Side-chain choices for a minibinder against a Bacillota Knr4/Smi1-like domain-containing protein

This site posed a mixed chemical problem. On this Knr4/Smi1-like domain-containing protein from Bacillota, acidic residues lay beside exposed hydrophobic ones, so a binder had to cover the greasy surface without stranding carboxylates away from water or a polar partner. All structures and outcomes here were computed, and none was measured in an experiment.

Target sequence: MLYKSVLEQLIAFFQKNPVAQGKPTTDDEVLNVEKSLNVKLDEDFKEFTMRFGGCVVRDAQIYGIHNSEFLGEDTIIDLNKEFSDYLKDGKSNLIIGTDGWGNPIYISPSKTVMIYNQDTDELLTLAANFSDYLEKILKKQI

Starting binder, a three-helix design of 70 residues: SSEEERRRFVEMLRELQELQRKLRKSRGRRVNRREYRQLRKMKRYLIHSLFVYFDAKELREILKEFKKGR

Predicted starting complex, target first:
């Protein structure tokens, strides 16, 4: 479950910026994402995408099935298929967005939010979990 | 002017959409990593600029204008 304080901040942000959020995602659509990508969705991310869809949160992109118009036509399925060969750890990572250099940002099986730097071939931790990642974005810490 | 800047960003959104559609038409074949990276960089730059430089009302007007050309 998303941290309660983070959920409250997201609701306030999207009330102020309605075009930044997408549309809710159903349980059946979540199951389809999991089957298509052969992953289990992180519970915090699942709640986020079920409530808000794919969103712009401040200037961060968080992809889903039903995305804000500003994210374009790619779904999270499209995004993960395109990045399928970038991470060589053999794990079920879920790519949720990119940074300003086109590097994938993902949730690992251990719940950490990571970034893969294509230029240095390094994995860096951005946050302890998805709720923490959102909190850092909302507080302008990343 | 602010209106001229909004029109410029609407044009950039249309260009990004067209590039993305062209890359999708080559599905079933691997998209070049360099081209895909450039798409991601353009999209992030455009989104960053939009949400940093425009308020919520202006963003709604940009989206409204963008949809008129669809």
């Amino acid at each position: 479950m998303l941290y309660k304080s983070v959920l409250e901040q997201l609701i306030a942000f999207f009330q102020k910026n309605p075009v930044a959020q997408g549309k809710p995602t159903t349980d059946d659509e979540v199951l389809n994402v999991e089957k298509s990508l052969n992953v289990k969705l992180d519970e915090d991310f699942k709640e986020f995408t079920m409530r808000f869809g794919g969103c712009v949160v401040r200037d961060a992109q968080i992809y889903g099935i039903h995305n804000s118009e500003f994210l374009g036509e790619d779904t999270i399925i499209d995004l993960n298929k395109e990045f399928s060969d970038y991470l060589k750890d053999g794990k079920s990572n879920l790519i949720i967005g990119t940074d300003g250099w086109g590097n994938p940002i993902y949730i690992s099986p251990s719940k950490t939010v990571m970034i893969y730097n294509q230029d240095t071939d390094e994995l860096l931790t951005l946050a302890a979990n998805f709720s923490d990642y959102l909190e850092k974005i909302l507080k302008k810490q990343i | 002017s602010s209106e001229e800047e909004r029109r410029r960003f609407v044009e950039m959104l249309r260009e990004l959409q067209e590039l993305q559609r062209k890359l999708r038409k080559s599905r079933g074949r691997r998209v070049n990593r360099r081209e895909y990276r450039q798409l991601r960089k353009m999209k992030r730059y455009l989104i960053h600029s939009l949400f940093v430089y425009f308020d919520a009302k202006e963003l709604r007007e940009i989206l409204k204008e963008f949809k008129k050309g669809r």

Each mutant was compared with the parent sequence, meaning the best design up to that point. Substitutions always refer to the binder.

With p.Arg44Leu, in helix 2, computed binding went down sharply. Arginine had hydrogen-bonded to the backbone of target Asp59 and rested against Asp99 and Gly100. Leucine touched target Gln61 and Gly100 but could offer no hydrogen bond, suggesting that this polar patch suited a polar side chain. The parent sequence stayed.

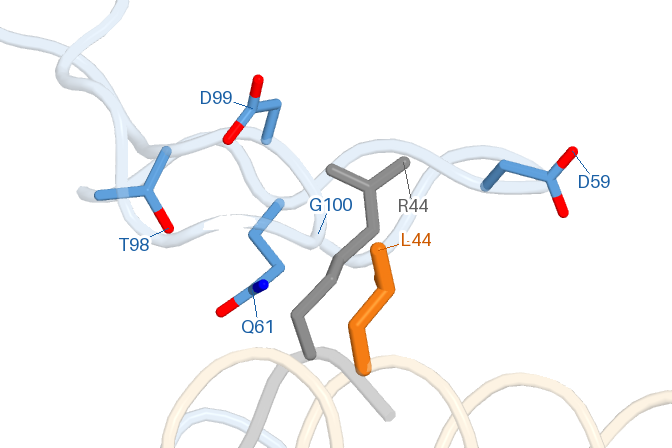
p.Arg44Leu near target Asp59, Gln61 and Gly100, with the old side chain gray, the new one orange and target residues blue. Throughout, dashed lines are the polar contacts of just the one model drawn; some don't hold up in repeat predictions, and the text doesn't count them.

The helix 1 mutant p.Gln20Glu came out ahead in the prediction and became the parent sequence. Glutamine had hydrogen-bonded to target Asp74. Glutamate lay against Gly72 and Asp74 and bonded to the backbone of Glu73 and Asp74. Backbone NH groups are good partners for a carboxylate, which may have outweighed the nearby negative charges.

○ ○ ○

Give the lines again, exactly as they stand, from the beginning of the data through the line with "Predicted starting complex, target".

Side-chain choices for a minibinder against a Bacillota Knr4/Smi1-like domain-containing protein

This site posed a mixed chemical problem. On this Knr4/Smi1-like domain-containing protein from Bacillota, acidic residues lay beside exposed hydrophobic ones, so a binder had to cover the greasy surface without stranding carboxylates away from water or a polar partner. All structures and outcomes here were computed, and none was measured in an experiment.

Target sequence: MLYKSVLEQLIAFFQKNPVAQGKPTTDDEVLNVEKSLNVKLDEDFKEFTMRFGGCVVRDAQIYGIHNSEFLGEDTIIDLNKEFSDYLKDGKSNLIIGTDGWGNPIYISPSKTVMIYNQDTDELLTLAANFSDYLEKILKKQI

Starting binder, a three-helix design of 70 residues: SSEEERRRFVEMLRELQELQRKLRKSRGRRVNRREYRQLRKMKRYLIHSLFVYFDAKELREILKEFKKGR

Predicted starting complex, target first:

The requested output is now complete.